The kidneys are usually affected, even in those cases in which albuminous urine is not found. There is also a hemorrhagic inflammation of the liver; and oedema and congestion of the brain, with or without apoplexy, are other symptoms of the disease. There are other lesions, but the chief are in the kidneys, liver, and brain.

The aetiology of the disease is not yet known, and there are very many theories offered to explain it. The prognosis is always serious, and the condition is one of the most dangerous found in pregnancy. The mortality varies, but it is about from 20 to 25 per centum in the women, and from 33 to 50 per centum in the children. It is impossible to determine {53} the prognosis in particular cases, but a large number of quickly recurring convulsive seizures, with a weak, thready pulse, and a high temperature usually indicate a fatal ending. Apoplexy, oedema of the lungs, and paralysis also, as a rule, end in death.

If the uterus is emptied during the convulsions, these cease either immediately or soon after delivery, in from 66 to 93 per centum of the cases, and the maternal mortality then is about 11 per centum. With the expectant treatment, in convulsive cases, about 28 per centum of the women die, although a use of aconite in these cases may better the prognosis.

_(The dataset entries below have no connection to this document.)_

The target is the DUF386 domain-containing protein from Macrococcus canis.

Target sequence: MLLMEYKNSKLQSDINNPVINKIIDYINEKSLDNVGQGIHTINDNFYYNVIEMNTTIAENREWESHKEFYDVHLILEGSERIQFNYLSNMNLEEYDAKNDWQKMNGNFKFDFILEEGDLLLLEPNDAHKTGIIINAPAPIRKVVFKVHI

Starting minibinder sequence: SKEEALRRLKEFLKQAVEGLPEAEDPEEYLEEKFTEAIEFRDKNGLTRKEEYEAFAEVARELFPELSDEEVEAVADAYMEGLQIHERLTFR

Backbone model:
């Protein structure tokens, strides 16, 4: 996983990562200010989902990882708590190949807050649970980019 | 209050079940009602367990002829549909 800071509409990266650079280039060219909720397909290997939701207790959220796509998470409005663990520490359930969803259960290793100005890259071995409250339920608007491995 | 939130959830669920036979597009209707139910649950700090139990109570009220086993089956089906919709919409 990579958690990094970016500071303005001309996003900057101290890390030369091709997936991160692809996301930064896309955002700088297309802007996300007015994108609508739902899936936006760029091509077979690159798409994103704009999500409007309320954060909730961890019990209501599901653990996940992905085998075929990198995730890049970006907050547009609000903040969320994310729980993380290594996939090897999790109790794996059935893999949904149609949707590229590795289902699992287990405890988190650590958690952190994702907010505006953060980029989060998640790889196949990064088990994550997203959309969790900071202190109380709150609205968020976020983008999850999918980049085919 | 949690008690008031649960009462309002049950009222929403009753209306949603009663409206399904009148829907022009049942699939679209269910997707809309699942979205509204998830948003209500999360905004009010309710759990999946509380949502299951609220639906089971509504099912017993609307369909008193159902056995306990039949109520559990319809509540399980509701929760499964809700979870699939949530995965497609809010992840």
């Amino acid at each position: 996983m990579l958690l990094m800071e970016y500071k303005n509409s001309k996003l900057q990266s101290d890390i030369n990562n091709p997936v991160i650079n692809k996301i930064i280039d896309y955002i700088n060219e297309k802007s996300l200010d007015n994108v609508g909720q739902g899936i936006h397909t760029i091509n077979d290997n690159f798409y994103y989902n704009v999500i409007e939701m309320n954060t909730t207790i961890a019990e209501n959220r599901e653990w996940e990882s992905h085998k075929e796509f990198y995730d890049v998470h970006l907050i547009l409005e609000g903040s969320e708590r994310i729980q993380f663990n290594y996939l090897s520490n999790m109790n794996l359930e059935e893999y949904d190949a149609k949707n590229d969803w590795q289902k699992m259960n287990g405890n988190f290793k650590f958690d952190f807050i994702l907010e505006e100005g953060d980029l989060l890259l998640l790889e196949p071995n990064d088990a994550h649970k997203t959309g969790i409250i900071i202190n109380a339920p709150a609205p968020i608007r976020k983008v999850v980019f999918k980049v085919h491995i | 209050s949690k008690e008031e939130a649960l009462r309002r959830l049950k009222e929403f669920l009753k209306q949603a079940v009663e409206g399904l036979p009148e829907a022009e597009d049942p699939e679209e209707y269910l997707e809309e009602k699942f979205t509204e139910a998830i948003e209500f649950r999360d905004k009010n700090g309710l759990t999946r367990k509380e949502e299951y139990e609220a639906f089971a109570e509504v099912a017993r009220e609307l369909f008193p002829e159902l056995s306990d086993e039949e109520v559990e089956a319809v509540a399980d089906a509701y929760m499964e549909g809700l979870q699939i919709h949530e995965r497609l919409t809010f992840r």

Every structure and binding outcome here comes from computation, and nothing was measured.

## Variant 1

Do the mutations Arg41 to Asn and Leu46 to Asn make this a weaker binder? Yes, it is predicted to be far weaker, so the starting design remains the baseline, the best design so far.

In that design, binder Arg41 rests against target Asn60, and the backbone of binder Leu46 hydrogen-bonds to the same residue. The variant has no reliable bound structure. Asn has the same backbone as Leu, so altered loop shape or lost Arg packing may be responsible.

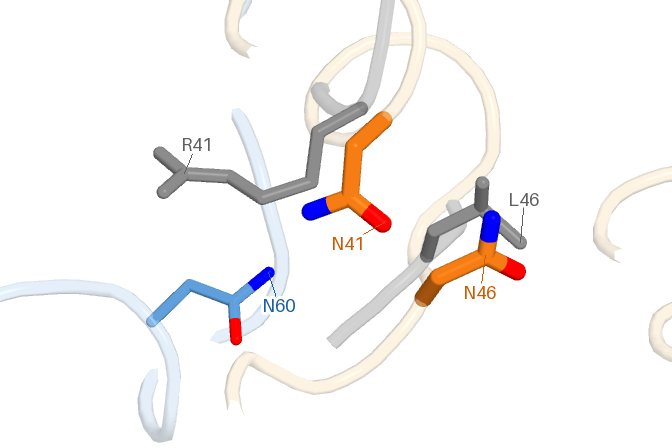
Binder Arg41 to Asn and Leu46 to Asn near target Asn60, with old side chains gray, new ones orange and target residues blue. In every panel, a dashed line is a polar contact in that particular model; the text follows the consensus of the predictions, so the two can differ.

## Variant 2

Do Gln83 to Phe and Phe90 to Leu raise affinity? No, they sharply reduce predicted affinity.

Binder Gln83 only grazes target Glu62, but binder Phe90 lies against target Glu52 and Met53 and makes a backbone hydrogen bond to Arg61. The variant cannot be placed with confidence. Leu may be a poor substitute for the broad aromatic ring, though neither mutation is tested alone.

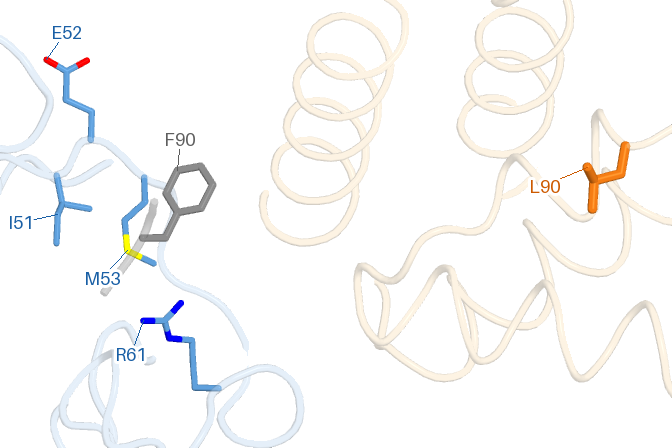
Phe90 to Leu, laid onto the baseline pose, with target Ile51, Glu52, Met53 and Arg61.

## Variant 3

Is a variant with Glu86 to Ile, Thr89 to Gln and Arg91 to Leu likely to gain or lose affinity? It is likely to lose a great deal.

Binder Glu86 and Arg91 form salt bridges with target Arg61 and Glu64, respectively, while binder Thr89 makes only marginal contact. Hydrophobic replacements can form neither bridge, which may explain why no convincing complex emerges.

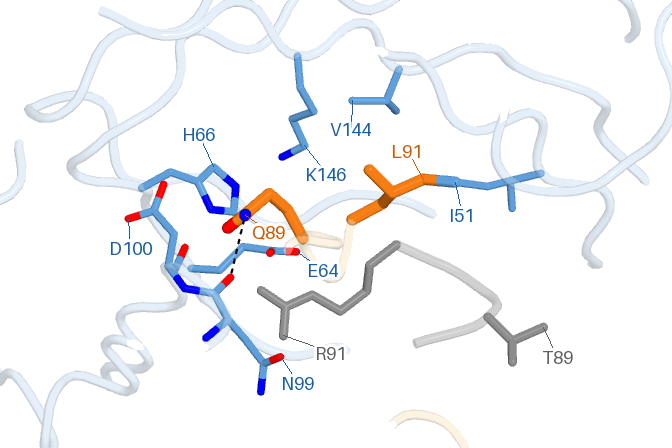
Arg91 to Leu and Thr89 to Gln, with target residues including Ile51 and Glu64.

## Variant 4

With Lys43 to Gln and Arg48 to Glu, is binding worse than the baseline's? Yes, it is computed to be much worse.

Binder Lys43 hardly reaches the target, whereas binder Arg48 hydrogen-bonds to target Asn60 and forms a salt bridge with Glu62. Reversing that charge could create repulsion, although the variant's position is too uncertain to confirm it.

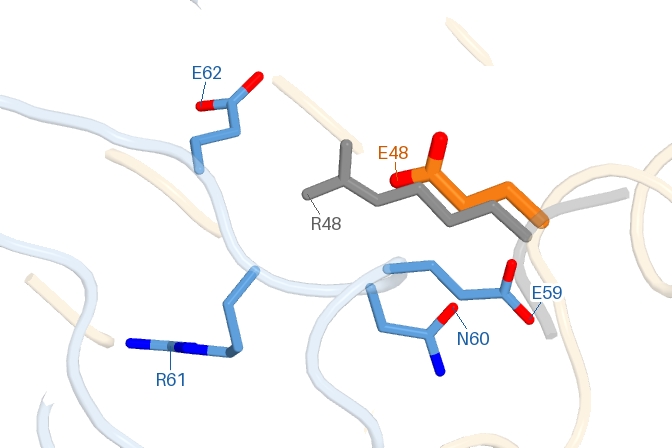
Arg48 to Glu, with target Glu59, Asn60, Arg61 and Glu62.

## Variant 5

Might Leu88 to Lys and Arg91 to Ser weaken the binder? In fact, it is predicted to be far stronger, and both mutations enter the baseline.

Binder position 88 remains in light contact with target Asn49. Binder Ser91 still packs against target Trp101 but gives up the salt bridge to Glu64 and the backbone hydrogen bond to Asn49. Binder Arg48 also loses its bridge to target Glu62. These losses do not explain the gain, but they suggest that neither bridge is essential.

Pernicious vomiting (hyperemesis gravidarum) is another complication of pregnancy, which sometimes results fatally if the uterus is not emptied. There are cases, especially those with high fever, which end in death despite all treatment. Here, again, the aetiology of the disease is not known. There is commonly an element of hysteria in the condition, and in such a case moral suggestion often has a curative effect Any bodily irritation is to be removed. Eye-strain alone is enough to cause persistent vomiting. It is very difficult to decide when premature labour is absolutely indicated, because some very bad cases recover spontaneously when all hope is lost.